韩凝抬头,脸上还未褪去红色,摇摇头:“没事,伤口很浅。”
韩凝惯于隐忍,这点伤,她自是觉得没事,那是一天来所受的折磨不知比这多了多少倍。
看着容瑾此时紧蹙的眉心,她更加不敢让他知道了,怕他发疯,发狂。
单单只是这一点点的划痕便让容瑾心疼的都麻木了,拉着她就出去。
“我让陈森过来。

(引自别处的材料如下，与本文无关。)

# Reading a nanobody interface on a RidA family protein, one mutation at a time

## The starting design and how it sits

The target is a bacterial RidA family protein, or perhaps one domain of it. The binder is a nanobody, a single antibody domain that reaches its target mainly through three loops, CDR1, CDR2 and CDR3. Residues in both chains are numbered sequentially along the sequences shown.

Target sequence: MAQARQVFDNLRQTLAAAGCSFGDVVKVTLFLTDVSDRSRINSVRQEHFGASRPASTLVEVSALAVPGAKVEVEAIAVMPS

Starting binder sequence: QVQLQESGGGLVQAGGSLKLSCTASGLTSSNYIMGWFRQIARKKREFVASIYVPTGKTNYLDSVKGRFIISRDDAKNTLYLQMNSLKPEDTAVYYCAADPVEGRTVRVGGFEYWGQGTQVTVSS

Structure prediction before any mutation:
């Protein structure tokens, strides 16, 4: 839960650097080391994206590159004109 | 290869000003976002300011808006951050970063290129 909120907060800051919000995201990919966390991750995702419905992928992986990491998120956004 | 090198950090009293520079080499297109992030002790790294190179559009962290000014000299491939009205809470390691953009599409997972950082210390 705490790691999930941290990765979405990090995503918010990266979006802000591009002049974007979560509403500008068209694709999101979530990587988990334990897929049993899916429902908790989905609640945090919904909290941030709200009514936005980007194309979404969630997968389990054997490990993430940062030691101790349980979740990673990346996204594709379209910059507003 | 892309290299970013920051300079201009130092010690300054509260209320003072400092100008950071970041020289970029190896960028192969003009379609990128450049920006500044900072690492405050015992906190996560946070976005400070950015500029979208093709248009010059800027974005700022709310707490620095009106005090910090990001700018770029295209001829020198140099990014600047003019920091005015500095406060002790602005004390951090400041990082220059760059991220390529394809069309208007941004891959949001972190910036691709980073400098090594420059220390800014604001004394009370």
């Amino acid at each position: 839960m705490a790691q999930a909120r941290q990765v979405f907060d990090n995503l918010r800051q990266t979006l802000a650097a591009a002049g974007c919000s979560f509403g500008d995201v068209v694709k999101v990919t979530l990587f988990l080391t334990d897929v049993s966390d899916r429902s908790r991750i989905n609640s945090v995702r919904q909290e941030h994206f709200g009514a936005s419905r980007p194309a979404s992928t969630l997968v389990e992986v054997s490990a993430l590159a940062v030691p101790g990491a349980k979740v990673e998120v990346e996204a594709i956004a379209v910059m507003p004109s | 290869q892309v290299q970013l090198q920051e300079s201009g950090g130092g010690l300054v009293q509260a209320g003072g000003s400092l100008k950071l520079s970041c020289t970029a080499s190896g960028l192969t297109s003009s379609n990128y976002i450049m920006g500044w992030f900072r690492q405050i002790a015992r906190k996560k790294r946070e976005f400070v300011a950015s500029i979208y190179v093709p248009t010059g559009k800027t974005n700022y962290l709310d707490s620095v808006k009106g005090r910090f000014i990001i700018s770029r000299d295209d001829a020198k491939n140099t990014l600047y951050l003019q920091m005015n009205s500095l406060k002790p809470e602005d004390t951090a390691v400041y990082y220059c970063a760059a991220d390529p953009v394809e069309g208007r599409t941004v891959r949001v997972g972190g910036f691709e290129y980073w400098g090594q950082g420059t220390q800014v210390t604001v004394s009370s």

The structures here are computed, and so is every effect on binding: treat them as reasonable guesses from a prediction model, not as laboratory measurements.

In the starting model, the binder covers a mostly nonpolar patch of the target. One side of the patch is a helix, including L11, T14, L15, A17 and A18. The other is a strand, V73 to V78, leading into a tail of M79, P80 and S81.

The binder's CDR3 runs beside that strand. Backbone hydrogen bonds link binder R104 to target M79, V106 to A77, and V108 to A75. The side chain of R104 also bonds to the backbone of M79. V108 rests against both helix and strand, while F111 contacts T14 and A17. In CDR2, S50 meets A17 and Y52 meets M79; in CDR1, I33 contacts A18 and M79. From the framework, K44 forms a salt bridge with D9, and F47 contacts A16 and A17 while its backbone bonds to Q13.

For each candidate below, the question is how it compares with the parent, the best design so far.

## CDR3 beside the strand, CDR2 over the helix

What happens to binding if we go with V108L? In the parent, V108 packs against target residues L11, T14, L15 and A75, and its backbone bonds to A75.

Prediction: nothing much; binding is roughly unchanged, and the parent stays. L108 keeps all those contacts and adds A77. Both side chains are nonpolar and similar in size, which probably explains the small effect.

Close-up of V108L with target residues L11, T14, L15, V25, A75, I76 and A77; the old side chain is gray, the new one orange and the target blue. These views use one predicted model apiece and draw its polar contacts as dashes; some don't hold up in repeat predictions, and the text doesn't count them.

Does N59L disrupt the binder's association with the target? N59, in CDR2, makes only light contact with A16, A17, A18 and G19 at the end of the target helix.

”
韩凝张张嘴,看了看容瑾的手,终是没有出声,没反对,很是顺从。
这一室萦绕的热气,正是浓时,就这么散了,真是‘伤不起’啊!
容瑾的人,一向奉行一条,快很准,不出一刻钟,陈森就出现在四十九楼的总统套房里。
一张俊美无双的脸春风得意的很,若不是看见容瑾一直沉着一张俊脸。
他一定会高呼一声:万岁,老子终于重见天日,重拾衣钵了。
从解救出了容凌那个小子,简直把我折磨的都的疯魔了,老子可是外科医生,不是什么心理医生。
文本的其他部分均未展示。